[Dataset entries]
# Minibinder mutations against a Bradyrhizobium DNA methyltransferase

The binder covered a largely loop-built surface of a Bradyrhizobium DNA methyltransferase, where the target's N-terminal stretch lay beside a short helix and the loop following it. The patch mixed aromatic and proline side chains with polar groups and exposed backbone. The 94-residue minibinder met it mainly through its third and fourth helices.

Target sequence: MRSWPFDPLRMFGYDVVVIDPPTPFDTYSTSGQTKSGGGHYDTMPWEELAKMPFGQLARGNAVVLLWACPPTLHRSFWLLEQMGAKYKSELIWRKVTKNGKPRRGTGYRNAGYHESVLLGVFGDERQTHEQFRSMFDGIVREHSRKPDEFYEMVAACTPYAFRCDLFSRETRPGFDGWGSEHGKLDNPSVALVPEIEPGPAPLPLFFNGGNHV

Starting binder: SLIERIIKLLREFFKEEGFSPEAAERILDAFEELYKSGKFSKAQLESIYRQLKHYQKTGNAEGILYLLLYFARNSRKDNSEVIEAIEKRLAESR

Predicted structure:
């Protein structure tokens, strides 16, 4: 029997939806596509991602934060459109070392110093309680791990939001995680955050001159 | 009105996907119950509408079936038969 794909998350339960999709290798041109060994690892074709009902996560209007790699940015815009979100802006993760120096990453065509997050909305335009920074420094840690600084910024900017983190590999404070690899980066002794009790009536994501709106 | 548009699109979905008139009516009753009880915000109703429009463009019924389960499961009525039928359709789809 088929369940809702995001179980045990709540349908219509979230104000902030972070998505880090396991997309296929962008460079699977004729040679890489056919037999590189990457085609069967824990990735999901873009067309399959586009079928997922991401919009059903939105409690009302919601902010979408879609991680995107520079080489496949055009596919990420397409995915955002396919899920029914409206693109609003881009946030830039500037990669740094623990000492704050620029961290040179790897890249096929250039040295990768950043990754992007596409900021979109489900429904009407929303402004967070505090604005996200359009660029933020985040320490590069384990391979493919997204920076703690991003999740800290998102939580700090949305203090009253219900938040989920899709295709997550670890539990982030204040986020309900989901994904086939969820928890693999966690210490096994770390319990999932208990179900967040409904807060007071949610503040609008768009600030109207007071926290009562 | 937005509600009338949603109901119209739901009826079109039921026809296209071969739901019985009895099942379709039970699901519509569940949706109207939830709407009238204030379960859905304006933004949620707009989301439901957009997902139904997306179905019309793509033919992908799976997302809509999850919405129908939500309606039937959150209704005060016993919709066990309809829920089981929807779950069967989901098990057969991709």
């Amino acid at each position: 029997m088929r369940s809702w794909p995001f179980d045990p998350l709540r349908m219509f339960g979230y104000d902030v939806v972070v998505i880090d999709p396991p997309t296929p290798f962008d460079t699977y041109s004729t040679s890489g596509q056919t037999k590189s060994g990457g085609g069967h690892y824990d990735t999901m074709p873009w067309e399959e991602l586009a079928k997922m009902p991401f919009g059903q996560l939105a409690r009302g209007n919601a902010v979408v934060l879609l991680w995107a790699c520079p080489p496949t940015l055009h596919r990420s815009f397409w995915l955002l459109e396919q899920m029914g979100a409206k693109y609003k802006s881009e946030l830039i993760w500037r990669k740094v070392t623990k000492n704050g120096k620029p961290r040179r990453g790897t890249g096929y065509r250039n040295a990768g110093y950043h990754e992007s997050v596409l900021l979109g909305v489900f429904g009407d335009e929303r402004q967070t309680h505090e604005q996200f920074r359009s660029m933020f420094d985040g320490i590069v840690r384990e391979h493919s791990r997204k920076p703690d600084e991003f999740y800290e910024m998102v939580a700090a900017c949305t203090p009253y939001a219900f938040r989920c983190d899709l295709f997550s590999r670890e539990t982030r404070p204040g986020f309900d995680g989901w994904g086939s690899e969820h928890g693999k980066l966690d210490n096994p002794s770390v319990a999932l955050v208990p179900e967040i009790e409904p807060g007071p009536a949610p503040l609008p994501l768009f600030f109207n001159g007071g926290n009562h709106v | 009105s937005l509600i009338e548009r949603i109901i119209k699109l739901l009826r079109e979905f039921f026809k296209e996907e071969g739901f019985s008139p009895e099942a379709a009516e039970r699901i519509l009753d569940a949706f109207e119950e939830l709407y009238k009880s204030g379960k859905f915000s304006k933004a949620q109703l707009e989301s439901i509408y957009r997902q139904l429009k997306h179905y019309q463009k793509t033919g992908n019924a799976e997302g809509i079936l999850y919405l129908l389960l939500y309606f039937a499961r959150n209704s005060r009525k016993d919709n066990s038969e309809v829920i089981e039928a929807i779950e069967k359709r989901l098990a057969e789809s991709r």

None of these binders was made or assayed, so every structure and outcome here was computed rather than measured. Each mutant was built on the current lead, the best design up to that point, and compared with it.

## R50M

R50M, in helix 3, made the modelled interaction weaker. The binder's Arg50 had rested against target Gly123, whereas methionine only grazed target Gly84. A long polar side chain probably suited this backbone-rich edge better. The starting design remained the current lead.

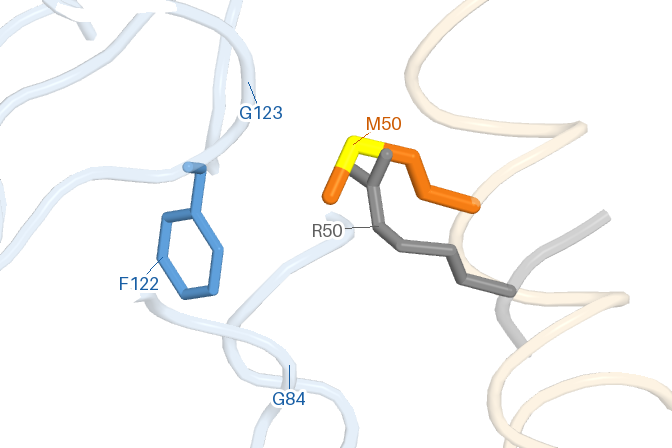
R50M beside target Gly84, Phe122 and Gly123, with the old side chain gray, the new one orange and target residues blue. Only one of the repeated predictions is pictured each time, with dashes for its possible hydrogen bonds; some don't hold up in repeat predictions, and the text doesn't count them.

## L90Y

-- TO DO --
Beginning of the records through the line with "The binder covered": return that span exactly and stop there.

-- YOUR RESPONSE --
# Minibinder mutations against a Bradyrhizobium DNA methyltransferase

The binder covered a largely loop-built surface of a Bradyrhizobium DNA methyltransferase, where the target's N-terminal stretch lay beside a short helix and the loop following it. The patch mixed aromatic and proline side chains with polar groups and exposed backbone. The 94-residue minibinder met it mainly through its third and fourth helices.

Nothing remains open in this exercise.